→ TASK BRIEF
Word for word, repeat the records, leaving every picture behind.

(Extracted records)

..........

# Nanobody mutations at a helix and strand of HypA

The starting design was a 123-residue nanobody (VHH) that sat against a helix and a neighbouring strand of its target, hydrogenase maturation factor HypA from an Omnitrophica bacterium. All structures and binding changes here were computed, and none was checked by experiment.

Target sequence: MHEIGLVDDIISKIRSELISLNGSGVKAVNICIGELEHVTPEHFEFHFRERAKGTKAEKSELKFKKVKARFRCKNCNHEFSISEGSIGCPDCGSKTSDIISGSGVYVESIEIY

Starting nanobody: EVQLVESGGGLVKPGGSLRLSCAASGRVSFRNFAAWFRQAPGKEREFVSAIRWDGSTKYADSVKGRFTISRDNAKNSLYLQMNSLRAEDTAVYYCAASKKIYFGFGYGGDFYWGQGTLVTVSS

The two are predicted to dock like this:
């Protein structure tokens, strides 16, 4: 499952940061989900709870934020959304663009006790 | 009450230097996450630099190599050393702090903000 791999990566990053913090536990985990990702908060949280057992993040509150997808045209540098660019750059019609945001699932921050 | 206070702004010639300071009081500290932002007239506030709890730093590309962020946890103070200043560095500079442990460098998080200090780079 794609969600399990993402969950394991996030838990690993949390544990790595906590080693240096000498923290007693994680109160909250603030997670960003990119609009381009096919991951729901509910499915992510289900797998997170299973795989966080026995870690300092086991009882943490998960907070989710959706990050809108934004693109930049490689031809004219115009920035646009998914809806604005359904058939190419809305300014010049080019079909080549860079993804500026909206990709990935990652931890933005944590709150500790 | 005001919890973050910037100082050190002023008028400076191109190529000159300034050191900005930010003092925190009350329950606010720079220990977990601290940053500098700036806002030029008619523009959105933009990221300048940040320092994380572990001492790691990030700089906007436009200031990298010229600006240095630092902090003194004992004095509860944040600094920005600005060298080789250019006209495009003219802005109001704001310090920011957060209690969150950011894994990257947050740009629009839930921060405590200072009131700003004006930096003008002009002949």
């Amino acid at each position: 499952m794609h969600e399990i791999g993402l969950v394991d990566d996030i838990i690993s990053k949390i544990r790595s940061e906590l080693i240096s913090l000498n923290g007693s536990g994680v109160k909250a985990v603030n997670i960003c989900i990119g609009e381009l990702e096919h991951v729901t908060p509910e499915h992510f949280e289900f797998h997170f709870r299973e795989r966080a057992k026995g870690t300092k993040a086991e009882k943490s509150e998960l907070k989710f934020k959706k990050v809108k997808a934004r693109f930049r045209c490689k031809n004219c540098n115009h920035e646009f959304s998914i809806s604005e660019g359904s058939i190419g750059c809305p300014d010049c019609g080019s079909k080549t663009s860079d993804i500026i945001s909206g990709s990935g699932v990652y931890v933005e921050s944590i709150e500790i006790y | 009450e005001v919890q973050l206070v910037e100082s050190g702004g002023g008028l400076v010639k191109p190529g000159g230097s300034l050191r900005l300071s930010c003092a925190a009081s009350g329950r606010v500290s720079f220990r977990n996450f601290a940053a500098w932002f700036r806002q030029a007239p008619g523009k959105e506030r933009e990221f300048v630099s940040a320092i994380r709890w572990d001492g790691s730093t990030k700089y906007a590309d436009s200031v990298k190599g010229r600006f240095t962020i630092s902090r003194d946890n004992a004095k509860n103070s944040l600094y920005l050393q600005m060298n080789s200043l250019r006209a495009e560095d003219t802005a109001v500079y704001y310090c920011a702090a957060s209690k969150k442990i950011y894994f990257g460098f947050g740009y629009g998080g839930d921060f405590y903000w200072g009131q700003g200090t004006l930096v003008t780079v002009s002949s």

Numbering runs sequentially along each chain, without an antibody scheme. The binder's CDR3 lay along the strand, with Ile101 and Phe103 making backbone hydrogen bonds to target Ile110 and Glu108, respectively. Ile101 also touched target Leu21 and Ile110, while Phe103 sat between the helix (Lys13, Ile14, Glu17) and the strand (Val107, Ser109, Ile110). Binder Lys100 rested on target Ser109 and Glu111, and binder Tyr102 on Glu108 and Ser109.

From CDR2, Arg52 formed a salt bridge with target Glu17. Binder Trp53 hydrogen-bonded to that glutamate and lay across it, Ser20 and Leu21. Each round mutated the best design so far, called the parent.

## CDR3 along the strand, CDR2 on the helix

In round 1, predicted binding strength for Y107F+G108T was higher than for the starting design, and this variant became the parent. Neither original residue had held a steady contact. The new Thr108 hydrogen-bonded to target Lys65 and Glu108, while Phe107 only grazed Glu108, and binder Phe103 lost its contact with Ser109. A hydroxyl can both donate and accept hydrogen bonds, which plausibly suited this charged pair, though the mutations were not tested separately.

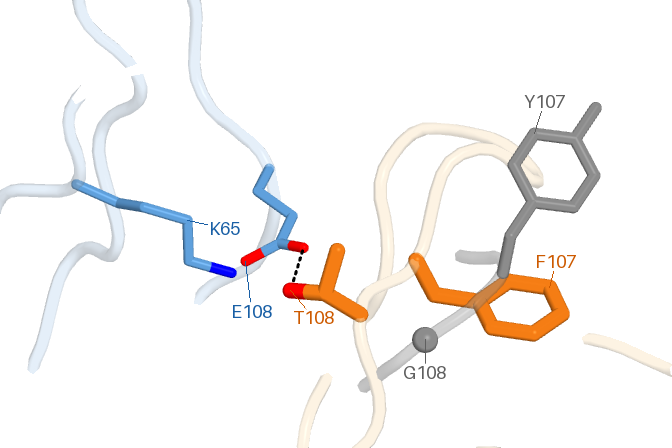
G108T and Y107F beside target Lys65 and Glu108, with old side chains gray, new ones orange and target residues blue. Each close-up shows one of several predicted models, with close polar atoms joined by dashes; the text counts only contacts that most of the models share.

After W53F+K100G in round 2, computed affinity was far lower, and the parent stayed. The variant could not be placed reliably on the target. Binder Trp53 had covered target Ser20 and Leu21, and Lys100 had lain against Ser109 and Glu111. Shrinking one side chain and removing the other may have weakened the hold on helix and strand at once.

..........

→ WRITTEN SOLUTION
# Nanobody mutations at a helix and strand of HypA

The starting design was a 123-residue nanobody (VHH) that sat against a helix and a neighbouring strand of its target, hydrogenase maturation factor HypA from an Omnitrophica bacterium. All structures and binding changes here were computed, and none was checked by experiment.

Target sequence: MHEIGLVDDIISKIRSELISLNGSGVKAVNICIGELEHVTPEHFEFHFRERAKGTKAEKSELKFKKVKARFRCKNCNHEFSISEGSIGCPDCGSKTSDIISGSGVYVESIEIY

Starting nanobody: EVQLVESGGGLVKPGGSLRLSCAASGRVSFRNFAAWFRQAPGKEREFVSAIRWDGSTKYADSVKGRFTISRDNAKNSLYLQMNSLRAEDTAVYYCAASKKIYFGFGYGGDFYWGQGTLVTVSS

The two are predicted to dock like this:
């Protein structure tokens, strides 16, 4: 499952940061989900709870934020959304663009006790 | 009450230097996450630099190599050393702090903000 791999990566990053913090536990985990990702908060949280057992993040509150997808045209540098660019750059019609945001699932921050 | 206070702004010639300071009081500290932002007239506030709890730093590309962020946890103070200043560095500079442990460098998080200090780079 794609969600399990993402969950394991996030838990690993949390544990790595906590080693240096000498923290007693994680109160909250603030997670960003990119609009381009096919991951729901509910499915992510289900797998997170299973795989966080026995870690300092086991009882943490998960907070989710959706990050809108934004693109930049490689031809004219115009920035646009998914809806604005359904058939190419809305300014010049080019079909080549860079993804500026909206990709990935990652931890933005944590709150500790 | 005001919890973050910037100082050190002023008028400076191109190529000159300034050191900005930010003092925190009350329950606010720079220990977990601290940053500098700036806002030029008619523009959105933009990221300048940040320092994380572990001492790691990030700089906007436009200031990298010229600006240095630092902090003194004992004095509860944040600094920005600005060298080789250019006209495009003219802005109001704001310090920011957060209690969150950011894994990257947050740009629009839930921060405590200072009131700003004006930096003008002009002949």
């Amino acid at each position: 499952m794609h969600e399990i791999g993402l969950v394991d990566d996030i838990i690993s990053k949390i544990r790595s940061e906590l080693i240096s913090l000498n923290g007693s536990g994680v109160k909250a985990v603030n997670i960003c989900i990119g609009e381009l990702e096919h991951v729901t908060p509910e499915h992510f949280e289900f797998h997170f709870r299973e795989r966080a057992k026995g870690t300092k993040a086991e009882k943490s509150e998960l907070k989710f934020k959706k990050v809108k997808a934004r693109f930049r045209c490689k031809n004219c540098n115009h920035e646009f959304s998914i809806s604005e660019g359904s058939i190419g750059c809305p300014d010049c019609g080019s079909k080549t663009s860079d993804i500026i945001s909206g990709s990935g699932v990652y931890v933005e921050s944590i709150e500790i006790y | 009450e005001v919890q973050l206070v910037e100082s050190g702004g002023g008028l400076v010639k191109p190529g000159g230097s300034l050191r900005l300071s930010c003092a925190a009081s009350g329950r606010v500290s720079f220990r977990n996450f601290a940053a500098w932002f700036r806002q030029a007239p008619g523009k959105e506030r933009e990221f300048v630099s940040a320092i994380r709890w572990d001492g790691s730093t990030k700089y906007a590309d436009s200031v990298k190599g010229r600006f240095t962020i630092s902090r003194d946890n004992a004095k509860n103070s944040l600094y920005l050393q600005m060298n080789s200043l250019r006209a495009e560095d003219t802005a109001v500079y704001y310090c920011a702090a957060s209690k969150k442990i950011y894994f990257g460098f947050g740009y629009g998080g839930d921060f405590y903000w200072g009131q700003g200090t004006l930096v003008t780079v002009s002949s």

Numbering runs sequentially along each chain, without an antibody scheme. The binder's CDR3 lay along the strand, with Ile101 and Phe103 making backbone hydrogen bonds to target Ile110 and Glu108, respectively. Ile101 also touched target Leu21 and Ile110, while Phe103 sat between the helix (Lys13, Ile14, Glu17) and the strand (Val107, Ser109, Ile110). Binder Lys100 rested on target Ser109 and Glu111, and binder Tyr102 on Glu108 and Ser109.

From CDR2, Arg52 formed a salt bridge with target Glu17. Binder Trp53 hydrogen-bonded to that glutamate and lay across it, Ser20 and Leu21. Each round mutated the best design so far, called the parent.

## CDR3 along the strand, CDR2 on the helix

In round 1, predicted binding strength for Y107F+G108T was higher than for the starting design, and this variant became the parent. Neither original residue had held a steady contact. The new Thr108 hydrogen-bonded to target Lys65 and Glu108, while Phe107 only grazed Glu108, and binder Phe103 lost its contact with Ser109. A hydroxyl can both donate and accept hydrogen bonds, which plausibly suited this charged pair, though the mutations were not tested separately.

G108T and Y107F beside target Lys65 and Glu108, with old side chains gray, new ones orange and target residues blue. Each close-up shows one of several predicted models, with close polar atoms joined by dashes; the text counts only contacts that most of the models share.

After W53F+K100G in round 2, computed affinity was far lower, and the parent stayed. The variant could not be placed reliably on the target. Binder Trp53 had covered target Ser20 and Leu21, and Lys100 had lain against Ser109 and Glu111. Shrinking one side chain and removing the other may have weakened the hold on helix and strand at once.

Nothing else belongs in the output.